All of the above make SemEval a great sandbox for working on compelling tasks, reproducing and refining ideas from prior research, and developing new ones that are accessible to all. Nonetheless, shared tasks can entail certain less-desirable outcomes that are worth noting and avoiding:
- Focus on rankings: While the drive to have the top-ranked submission can be productive, it is not everything. More important is the analysis to help improve our collective understanding of the task. Thus, irrespective of one’s rank, it is useful to test different hypotheses and report negative results.
- Comparing post-competition results with official competition results: A crucial benefit of participating under the rigor of a shared task is that one does not have access to the reference/gold labels of the test data until the competition has concluded. This is a benefit because having open access to the reference labels can lead to unfair and unconscious optimisation on the test set. Every time one sees the result of their system on a test set and tries something different, it is a step towards optimising on the test set. However, once the competition has concluded the gold labels are released so that the task organizers are not the only gatekeepers for analysis. Thus, even though post-competition work on the task–data combination is very much encouraged, the comparisons of those results with the official competition results have to pass a higher bar of examination and skepticism.
There are other pitfalls worth noting too—feel free to share your thoughts in the comments.
“That’s great!” you say, “but we are not always involved in shared tasks…”
How do I encourage reproducibility of *my* research?
Here are some pointers to get started:
- In your paper, describe all that is needed for someone else to reproduce the work. Make use of provisions for Appendices. Don’t be limited by page lengths. Post details on websites and provide links in your paper.
- Create a webpage for the research project. Briefly describe the work in a manner that anybody interested can come away understanding what you are working on and why that matters. There is merit in communicating our work to people at large, and not just to our research peers. Also:
- Post the project papers or provide links to them.

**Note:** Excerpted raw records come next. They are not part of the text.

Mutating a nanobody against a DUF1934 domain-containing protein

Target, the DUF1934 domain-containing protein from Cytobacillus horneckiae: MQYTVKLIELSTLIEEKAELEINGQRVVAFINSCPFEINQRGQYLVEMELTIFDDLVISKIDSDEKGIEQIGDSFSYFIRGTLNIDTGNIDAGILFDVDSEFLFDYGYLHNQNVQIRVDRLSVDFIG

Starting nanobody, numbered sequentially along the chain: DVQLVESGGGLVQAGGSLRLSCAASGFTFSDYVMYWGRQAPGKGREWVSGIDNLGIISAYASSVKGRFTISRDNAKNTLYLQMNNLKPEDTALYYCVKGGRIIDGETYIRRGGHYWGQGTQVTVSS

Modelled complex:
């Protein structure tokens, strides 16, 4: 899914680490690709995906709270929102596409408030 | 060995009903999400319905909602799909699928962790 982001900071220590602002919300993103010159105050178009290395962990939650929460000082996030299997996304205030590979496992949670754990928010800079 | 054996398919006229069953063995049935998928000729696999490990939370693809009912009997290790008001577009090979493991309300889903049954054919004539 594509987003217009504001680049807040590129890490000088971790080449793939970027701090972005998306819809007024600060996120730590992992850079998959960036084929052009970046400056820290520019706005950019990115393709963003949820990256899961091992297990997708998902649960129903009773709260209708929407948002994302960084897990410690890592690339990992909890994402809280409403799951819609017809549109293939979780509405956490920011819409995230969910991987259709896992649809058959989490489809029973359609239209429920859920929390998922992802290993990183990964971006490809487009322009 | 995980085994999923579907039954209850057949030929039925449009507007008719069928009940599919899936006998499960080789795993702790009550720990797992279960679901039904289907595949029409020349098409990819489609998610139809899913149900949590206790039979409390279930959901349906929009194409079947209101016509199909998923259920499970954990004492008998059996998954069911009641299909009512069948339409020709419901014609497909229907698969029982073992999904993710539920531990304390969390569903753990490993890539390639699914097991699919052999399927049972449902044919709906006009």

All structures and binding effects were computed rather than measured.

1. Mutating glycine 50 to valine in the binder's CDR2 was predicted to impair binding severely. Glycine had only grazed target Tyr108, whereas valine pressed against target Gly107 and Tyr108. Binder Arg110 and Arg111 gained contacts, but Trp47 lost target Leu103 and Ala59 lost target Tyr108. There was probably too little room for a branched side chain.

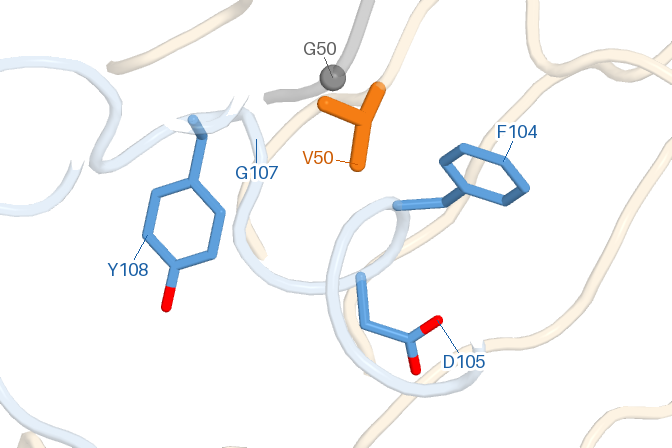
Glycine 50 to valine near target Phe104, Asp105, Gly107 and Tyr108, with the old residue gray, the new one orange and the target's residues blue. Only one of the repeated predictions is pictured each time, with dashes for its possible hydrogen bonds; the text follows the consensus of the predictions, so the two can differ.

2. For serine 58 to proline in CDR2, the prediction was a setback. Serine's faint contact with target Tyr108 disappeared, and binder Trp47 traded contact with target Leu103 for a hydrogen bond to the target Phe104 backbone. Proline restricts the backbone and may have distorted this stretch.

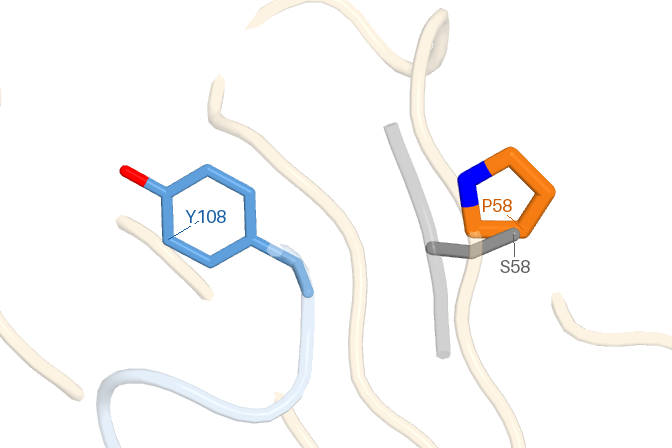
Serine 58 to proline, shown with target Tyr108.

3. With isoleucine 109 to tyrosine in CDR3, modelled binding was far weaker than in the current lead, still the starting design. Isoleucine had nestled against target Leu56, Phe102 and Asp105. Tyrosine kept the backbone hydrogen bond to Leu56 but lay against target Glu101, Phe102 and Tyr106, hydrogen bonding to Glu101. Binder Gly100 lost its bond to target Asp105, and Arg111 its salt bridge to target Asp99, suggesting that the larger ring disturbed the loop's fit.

- Post annotation questionnaires.
- Post the code on repositories such as GitHub and CodaLab. Provide links.
- Share evaluation scripts.
- Provide interactive visualisations to explore the data and system predictions. Highlight interesting findings.
- Post tables with results of work on a particular task of interest. This is especially handy if you are working on a new task or creating new data for a task. Use tools such as CodaLab to create leaderboards and allow others to upload their system predictions.
- If you are releasing data or code, briefly describe the resource, and add information on:
- What can the resource be used for and how?
- What hypotheses can be tested with this resource?
- What are the properties of the resource — its strengths, biases, and limitations?
- How can one build on the resource to create something new?
- (Feel free to add more suggestions through your comments below.)
Sharing your work often follows months and years of dedicated research. So enjoy it, and don’t forget to let your excitement shine through! 🙂
Many thanks to Svetlana Kiritchenko, Graeme Hirst, Ted Pedersen, Peter Turney, and Tara Small for comments and discussions.